YOUR INSTRUCTIONS:
Copies of all lines that contain "bonds" are needed; take them from the data below.

INPUT:
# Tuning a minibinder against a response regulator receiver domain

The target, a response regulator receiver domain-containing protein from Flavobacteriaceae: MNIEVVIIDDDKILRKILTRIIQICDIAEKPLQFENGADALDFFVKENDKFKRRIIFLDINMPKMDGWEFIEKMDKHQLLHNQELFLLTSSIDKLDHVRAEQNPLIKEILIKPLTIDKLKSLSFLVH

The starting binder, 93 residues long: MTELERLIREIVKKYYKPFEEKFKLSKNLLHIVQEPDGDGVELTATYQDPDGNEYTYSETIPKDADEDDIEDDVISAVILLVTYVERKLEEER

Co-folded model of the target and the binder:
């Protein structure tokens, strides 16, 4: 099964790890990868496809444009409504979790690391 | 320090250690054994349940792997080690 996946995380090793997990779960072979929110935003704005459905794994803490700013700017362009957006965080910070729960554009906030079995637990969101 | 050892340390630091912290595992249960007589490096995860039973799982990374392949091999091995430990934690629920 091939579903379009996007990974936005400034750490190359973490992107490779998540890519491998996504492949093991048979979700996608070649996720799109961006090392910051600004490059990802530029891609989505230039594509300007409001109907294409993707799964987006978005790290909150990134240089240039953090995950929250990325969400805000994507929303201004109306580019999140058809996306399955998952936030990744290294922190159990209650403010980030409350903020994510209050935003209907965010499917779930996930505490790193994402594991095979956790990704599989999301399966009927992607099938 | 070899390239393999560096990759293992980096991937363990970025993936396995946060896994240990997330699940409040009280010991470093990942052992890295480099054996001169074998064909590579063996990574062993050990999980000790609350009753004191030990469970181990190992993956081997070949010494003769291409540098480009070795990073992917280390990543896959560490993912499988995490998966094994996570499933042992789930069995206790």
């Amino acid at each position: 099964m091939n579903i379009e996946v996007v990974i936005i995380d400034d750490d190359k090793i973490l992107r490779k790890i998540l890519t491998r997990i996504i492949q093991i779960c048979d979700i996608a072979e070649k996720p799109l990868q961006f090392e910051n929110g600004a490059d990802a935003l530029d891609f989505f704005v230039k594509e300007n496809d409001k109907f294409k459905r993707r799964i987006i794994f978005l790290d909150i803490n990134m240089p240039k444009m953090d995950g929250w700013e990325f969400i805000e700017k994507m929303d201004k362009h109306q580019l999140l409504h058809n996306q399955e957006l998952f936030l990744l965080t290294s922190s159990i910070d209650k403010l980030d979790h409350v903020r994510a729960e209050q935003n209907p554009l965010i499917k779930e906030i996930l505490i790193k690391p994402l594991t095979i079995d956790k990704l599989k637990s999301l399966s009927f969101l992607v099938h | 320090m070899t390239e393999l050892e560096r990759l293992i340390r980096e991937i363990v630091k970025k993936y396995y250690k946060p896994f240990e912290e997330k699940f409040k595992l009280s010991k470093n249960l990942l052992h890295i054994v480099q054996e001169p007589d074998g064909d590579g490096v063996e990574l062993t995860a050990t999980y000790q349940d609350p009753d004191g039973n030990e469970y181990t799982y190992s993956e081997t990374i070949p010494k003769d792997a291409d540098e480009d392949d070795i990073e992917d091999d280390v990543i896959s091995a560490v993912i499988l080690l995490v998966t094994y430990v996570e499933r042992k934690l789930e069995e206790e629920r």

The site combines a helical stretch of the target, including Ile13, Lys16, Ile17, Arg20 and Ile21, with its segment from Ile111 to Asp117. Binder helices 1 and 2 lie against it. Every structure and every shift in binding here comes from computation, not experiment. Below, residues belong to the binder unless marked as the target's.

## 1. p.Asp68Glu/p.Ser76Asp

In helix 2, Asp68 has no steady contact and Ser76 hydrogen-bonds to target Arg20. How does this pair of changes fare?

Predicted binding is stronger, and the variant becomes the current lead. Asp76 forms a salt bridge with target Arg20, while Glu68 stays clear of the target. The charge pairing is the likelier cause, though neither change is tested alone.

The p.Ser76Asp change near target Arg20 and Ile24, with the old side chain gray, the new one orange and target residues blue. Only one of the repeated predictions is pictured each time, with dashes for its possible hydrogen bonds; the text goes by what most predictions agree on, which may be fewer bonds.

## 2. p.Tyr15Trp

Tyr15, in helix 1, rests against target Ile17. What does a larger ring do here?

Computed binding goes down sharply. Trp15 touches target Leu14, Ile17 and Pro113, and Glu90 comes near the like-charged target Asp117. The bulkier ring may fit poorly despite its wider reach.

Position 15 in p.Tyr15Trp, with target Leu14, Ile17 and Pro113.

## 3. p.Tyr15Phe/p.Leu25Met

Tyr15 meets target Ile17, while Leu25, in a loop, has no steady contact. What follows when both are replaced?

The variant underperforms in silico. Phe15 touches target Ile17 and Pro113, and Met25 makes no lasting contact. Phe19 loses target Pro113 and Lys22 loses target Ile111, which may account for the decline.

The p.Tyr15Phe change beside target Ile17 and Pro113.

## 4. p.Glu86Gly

EXERCISE OUTPUT:
In helix 2, Asp68 has no steady contact and Ser76 hydrogen-bonds to target Arg20. How does this pair of changes fare?
The p.Ser76Asp change near target Arg20 and Ile24, with the old side chain gray, the new one orange and target residues blue. Only one of the repeated predictions is pictured each time, with dashes for its possible hydrogen bonds; the text goes by what most predictions agree on, which may be fewer bonds.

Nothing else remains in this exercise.